Tak sedikit orang yang menganggap sepele liburan bersama anak-anak. Selain dianggap lebih mahal karena membawa serta semua anggota keluarga, juga lebih butuh tenaga ekstra karena harus mengurus anak-anak sambil liburan. Dan tak sedikit yang menganggap jika liburan bagi anak-anak tidaklah penting-penting amat. Misalnya dengan alasan anak masih kecil sehingga belum terlalu mengerti manfaat liburan.

Padahal dalam laporan Project: Time Off disebutkan bahwa terdapat 84 persen anak-anak yang mereka survey mengungkapkan jika disaat liburanlah mereka menjadi lebih dekat. Bahkan anak-anak yang dekat orang tua pun setiap hari pun merasa hubungan mereka jauh lebih baik tiga kali lipat setelah liburan.

Fakta yang sama juga diungkapkan oleh Family Holiday Association yang menyebutkan 49 persen orang mengaku memori paling bahagia yang terekam di otaknya adalah saat berlibur bersama keluarga. Bahkan penelitian ini juga menyebutkan, 24 persen responden  menyebut kenangan berlibur bersama keluarga menolong mereka di saat pikiran sedih menerpa.

Oleh John McDonald, direktur Family Holiday Association hal ini disebutnya  'jangkar kebahagiaan' yang bisa menahan sifat-sifat negatif saat kemalangan menerpa. Dengan adanya memori dan kenangan positif saat berlibur, perasaan senang dan bahagia akan lebih mudah muncul.
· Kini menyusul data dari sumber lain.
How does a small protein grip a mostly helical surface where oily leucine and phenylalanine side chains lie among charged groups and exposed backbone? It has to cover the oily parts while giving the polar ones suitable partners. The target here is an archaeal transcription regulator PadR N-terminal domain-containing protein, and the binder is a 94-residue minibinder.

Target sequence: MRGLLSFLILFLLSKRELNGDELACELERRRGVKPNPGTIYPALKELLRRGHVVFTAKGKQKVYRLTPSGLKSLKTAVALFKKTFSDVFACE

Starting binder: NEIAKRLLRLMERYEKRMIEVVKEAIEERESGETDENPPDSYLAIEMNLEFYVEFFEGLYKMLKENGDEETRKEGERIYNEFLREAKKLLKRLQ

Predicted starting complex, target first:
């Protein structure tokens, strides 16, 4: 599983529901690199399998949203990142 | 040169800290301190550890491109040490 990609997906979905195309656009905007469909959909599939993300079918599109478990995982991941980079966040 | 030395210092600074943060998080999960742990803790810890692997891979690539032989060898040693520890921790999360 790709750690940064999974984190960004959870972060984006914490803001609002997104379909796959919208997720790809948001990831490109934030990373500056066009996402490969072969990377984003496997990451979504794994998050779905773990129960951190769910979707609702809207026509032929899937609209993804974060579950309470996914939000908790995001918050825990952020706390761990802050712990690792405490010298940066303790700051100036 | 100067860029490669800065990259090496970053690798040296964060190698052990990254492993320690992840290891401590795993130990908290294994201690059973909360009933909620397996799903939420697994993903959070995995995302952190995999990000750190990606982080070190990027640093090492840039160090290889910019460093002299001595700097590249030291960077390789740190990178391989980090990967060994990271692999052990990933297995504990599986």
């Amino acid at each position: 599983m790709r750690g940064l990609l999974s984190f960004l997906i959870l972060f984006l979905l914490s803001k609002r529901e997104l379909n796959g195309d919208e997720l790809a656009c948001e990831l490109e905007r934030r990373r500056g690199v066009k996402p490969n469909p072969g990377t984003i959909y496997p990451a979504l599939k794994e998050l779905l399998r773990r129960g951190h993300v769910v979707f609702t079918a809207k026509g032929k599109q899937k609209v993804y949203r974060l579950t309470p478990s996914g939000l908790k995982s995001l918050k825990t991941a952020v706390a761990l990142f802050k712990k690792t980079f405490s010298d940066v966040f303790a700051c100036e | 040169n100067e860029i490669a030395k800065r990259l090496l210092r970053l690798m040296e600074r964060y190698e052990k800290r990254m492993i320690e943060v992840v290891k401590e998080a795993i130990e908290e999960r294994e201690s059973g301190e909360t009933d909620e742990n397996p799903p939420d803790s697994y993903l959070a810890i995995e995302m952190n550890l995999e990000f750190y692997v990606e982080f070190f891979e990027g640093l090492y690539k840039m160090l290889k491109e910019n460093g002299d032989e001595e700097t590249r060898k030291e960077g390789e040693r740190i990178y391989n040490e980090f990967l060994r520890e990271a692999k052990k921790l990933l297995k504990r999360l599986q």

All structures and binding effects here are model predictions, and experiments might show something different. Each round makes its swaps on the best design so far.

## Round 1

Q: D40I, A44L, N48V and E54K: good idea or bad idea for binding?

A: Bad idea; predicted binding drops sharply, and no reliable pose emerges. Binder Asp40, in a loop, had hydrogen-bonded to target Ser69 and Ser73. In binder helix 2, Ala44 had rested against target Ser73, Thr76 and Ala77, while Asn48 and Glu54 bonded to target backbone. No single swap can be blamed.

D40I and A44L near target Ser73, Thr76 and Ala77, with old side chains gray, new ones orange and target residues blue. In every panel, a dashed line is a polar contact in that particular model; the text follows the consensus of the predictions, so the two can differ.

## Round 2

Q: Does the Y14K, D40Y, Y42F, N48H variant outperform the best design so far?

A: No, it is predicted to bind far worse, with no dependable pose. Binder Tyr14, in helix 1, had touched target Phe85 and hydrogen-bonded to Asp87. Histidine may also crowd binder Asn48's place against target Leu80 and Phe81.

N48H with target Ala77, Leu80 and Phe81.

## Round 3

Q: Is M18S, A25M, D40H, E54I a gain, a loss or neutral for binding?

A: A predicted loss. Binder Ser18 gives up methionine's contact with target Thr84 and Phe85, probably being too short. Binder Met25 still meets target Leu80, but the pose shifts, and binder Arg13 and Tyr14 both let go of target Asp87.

Seperti ungkapan dari Aarti Khurana “While you are alive collect moments not things, earn respect not money and enjoy love not luxuries”. Bahwa di kehidupan ini yang kita butuhkan adalah mengumpulkan kenangan bukanlah harta, lebih mementingkan respek dibanding uang dan menikmati cinta dibandingkan kemegahan. Kami ingin memberikan kenangan-kenangan manis bagi anak kami dan juga memberi pengalaman yang bisa mereka bawa hingga dewasa nanti.

Memberikan ‘jangkar kebahagian’, membangun ikatan emosional dan memberikan pemahaman budaya terhadap apa yang jauh berbeda dengan kesehariannya adalah hal penting yang ingin kami berikan kepada anak-anak dalam libur bersama anggota keluarga. 

Bagi kami sangat penting untuk memberikan banyak “warna” bagi kehidupan anak. Dan traveling ke berbagai tempat baik dalam maupun luar negeri bisa memberi mereka banyak gambaran betapa luas dan beragamnya dunia. Dari sana, kami berharap anak-anak akan tumbuh menjadi anak-anak yang memiliki wawasan luas tentang kehidupan.

Kita juga hanya punya waktu terbatas untuk liburan bersama anak-anak. Seiring waktu, anak-anak akan semakin dewasa dan bisa jadi akan lebih memilih liburan bersama teman-temannya. Jika momen anak-anak ini kita biarkan berlalu tanpa “jangkar kebahagiaan” dan “jangkar kebersamaan” tentu tidak bisa kita putar kembali.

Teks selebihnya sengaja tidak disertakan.